In the United States, type 2 diabetes (T2D) is more common in all racial and ethnic minority groups than in the non-Hispanic white population. T2D that is not properly controlled increases the risk of serious complications, such as high blood pressure, heart disease, chronic kidney disease, and stroke. Maintaining a healthy, balanced diet low in refined grains, added sugars, sodium, and saturated fats is an important part of managing T2D. However, it can be difficult for people with food insecurity to access the nutritious foods needed to maintain a healthy diet. In a new NIMHD-supported study, researchers analyzed the impact of food insecurity, diet quality, and other factors on the management of T2D. They found that having a poor diet, living with food insecurity, being black, African American, Hispanic, or Latino, and not having access to health care were all associated with a higher risk of uncontrolled T2D.

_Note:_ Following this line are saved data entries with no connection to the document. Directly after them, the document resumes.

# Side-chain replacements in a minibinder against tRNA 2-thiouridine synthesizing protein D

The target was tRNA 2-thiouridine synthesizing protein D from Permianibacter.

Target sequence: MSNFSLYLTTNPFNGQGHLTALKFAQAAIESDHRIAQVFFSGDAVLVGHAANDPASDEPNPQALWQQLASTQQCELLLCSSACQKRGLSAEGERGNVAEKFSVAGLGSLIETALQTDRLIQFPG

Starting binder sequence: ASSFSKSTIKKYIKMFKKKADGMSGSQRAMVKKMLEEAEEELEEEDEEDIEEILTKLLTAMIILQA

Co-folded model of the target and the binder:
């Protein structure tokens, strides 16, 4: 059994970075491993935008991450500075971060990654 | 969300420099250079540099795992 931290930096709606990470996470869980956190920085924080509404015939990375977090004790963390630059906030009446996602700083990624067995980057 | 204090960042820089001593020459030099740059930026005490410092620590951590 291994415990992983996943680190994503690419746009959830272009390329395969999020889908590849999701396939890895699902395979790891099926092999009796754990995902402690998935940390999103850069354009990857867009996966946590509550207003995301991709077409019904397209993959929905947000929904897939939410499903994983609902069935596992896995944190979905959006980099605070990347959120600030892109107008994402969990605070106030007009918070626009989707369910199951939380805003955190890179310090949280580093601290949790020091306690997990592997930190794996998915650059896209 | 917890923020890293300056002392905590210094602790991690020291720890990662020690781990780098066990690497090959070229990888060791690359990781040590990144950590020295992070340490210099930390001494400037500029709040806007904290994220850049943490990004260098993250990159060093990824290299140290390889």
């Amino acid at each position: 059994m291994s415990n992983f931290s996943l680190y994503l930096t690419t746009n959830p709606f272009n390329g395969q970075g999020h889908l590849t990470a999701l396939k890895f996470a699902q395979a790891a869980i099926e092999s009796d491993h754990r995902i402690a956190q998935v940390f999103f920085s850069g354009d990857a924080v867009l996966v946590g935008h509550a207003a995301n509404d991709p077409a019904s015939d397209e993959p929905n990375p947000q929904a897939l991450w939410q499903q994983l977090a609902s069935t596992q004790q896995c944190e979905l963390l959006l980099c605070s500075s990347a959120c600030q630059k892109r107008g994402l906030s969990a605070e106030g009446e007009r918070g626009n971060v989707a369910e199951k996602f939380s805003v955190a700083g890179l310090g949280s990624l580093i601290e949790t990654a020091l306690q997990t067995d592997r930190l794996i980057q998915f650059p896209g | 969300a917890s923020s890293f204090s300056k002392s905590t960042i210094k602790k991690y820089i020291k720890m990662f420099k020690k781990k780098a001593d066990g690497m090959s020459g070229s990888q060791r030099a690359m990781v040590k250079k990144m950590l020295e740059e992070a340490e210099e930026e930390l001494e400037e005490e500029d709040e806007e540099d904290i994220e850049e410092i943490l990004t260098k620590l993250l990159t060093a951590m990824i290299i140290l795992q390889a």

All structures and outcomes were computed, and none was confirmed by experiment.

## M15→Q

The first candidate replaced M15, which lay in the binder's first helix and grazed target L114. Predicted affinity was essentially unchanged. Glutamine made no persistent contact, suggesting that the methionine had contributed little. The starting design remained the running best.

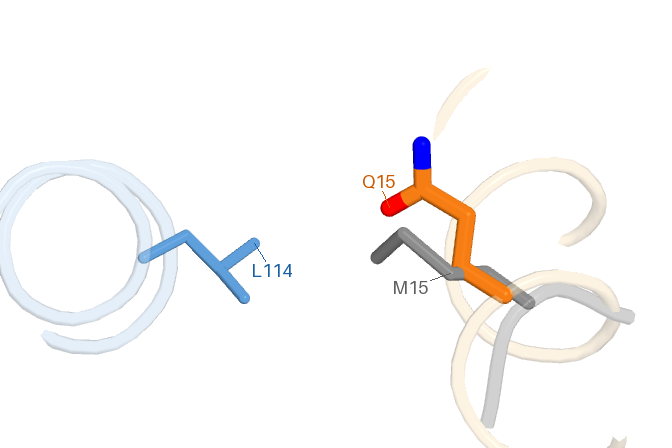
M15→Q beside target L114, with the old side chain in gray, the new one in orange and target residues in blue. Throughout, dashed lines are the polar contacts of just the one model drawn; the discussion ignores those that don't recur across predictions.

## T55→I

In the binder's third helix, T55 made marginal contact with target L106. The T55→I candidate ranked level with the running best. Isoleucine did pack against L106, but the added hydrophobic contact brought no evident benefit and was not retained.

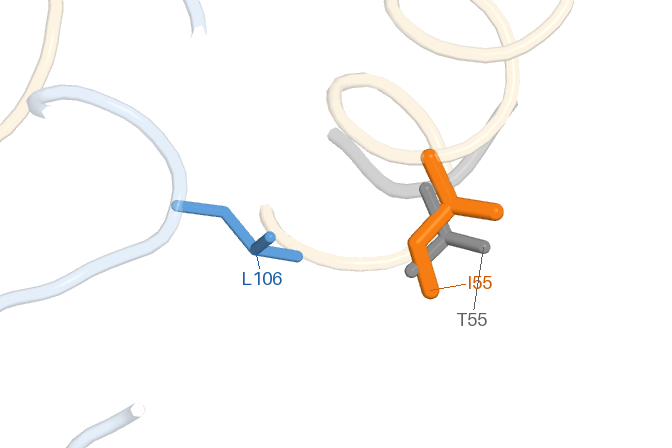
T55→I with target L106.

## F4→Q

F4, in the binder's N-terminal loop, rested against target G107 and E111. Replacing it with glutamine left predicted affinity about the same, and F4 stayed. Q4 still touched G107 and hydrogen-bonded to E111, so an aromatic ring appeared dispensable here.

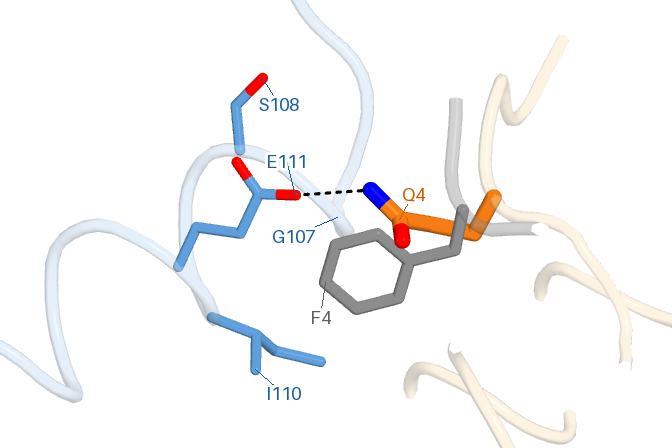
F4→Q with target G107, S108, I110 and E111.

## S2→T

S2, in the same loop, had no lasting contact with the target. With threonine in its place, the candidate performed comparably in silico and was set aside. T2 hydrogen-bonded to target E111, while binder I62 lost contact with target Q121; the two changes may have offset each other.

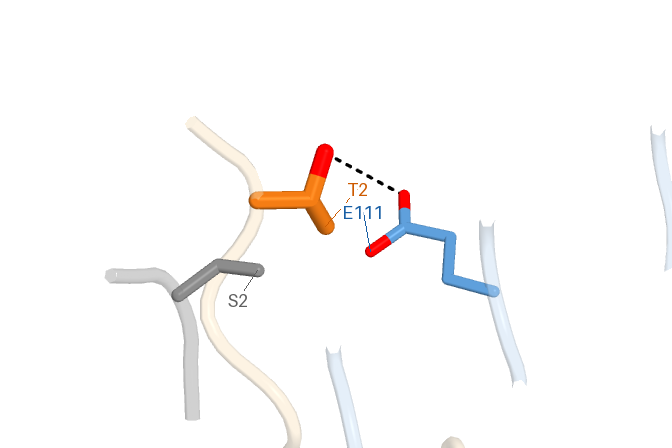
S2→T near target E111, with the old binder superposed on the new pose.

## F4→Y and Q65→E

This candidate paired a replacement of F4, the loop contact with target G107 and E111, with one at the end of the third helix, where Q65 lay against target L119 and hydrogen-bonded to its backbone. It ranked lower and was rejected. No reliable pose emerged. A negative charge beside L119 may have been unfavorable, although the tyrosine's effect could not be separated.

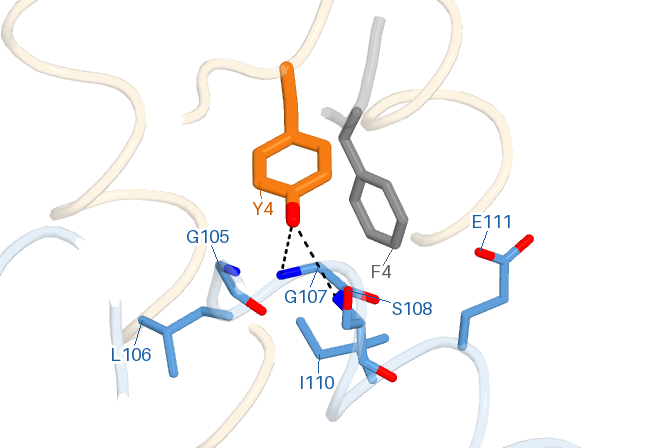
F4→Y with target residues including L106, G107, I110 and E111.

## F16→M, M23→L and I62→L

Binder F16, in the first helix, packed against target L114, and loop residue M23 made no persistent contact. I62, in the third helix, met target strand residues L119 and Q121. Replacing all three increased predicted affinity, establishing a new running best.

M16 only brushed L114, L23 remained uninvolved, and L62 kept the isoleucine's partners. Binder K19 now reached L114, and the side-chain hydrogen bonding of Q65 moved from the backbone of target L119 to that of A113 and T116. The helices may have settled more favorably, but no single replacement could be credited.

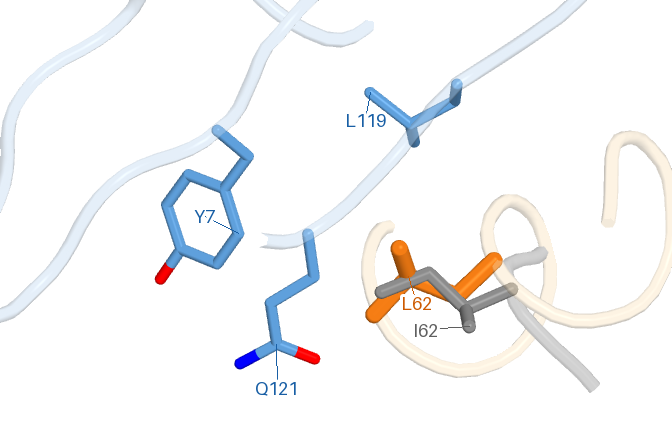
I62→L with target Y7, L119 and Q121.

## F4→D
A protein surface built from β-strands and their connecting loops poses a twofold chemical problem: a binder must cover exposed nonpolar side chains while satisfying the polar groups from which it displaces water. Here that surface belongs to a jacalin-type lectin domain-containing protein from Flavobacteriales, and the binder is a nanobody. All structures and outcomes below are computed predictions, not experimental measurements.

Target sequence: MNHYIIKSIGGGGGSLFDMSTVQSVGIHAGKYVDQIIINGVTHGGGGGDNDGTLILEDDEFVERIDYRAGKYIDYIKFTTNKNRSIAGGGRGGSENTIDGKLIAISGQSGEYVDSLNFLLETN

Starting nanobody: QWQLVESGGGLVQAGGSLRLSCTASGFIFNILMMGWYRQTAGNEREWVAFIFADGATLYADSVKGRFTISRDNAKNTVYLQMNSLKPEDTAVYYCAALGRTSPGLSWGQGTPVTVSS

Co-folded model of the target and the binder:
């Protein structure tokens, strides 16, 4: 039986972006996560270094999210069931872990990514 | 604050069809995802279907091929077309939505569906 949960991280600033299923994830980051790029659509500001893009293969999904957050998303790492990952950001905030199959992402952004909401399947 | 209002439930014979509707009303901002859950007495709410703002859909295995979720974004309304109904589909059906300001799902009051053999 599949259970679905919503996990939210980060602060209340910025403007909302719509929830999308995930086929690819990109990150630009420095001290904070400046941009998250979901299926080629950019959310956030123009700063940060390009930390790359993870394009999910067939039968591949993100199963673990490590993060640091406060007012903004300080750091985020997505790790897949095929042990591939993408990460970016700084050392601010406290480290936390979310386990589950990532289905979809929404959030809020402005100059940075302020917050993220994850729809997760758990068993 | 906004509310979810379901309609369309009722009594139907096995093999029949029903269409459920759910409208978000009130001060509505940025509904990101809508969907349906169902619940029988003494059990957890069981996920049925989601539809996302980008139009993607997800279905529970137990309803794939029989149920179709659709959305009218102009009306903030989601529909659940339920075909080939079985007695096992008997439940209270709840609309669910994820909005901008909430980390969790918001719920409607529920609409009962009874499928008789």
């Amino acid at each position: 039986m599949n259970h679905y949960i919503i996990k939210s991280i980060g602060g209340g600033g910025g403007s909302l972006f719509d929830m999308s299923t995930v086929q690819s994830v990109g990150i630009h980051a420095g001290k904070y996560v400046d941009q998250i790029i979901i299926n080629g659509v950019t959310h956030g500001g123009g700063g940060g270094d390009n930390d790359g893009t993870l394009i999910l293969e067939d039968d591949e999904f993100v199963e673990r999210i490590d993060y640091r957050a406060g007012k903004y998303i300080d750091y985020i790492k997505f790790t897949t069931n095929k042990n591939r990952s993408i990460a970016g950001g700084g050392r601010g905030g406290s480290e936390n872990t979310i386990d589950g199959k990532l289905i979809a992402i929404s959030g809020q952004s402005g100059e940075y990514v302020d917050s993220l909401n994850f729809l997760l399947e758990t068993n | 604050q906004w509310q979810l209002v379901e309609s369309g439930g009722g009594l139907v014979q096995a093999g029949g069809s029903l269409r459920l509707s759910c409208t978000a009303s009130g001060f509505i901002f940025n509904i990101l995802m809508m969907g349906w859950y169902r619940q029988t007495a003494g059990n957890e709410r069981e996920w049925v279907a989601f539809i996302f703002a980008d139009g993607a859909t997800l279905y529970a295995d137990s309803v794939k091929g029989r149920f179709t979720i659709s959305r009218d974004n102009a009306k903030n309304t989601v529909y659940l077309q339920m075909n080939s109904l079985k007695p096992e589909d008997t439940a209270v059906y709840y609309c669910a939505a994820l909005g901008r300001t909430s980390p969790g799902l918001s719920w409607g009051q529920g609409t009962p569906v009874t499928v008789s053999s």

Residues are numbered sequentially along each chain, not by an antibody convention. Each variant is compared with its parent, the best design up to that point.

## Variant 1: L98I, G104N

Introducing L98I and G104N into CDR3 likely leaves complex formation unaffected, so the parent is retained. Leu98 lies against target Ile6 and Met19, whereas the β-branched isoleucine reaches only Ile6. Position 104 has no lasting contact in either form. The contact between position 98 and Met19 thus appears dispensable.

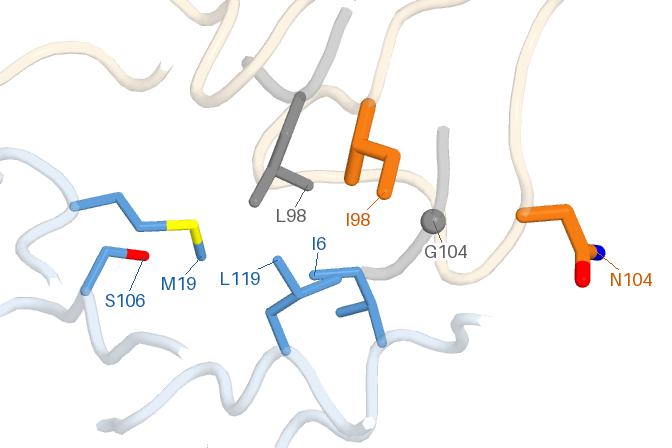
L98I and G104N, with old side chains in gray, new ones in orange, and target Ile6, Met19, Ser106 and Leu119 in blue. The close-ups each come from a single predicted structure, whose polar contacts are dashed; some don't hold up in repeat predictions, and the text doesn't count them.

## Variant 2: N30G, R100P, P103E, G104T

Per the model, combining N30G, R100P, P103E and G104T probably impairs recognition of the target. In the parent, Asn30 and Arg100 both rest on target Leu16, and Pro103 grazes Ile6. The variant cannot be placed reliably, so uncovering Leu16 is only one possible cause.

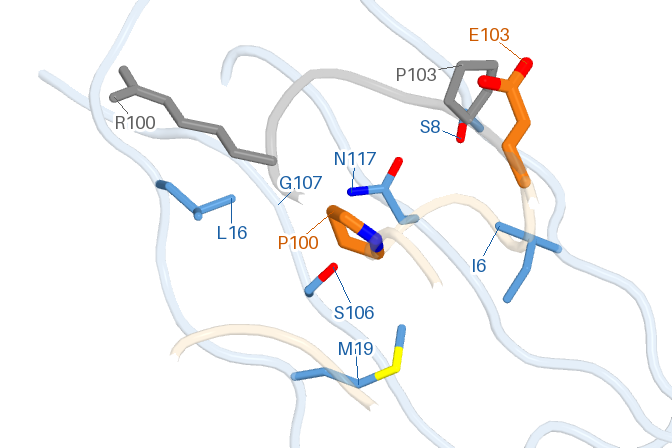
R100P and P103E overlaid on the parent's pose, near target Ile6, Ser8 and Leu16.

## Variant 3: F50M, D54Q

The researchers examined the health data of more than 1,500 adults aged 20 or older with T2D. The data was obtained from the National Health and Nutrition Examination Survey (NHANES), which measures the health and nutrition of people living in the United States. The data used in this study were collected from 2011 to 2016. NHANES used blood test results to detect uncontrolled T2D and questionnaires to collect information on participants, including health screening, food intake, and food security.
Using NHANES data on food intake, the researchers used the 2015 Healthy Eating Index (HEI-2015) to calculate the quality of diets, based on the latest recommendations for a healthy diet. The HEI-2015 index ranks a person’s diet on a scale from 0 to 100, based on the types and amounts of food a person typically eats, including fruits, vegetables, whole grains, dairy, proteins, fats, processed foods, sodium, and sugar. In this study, researchers considered participants with a score of 60 or less as eating a poor-quality diet. To measure food security, researchers analyzed NHANES data from a set of 10 questions that asked whether the participant was always able to obtain safe, nutritious food. The researchers then analyzed this data and other information on factors associated with uncontrolled T2D.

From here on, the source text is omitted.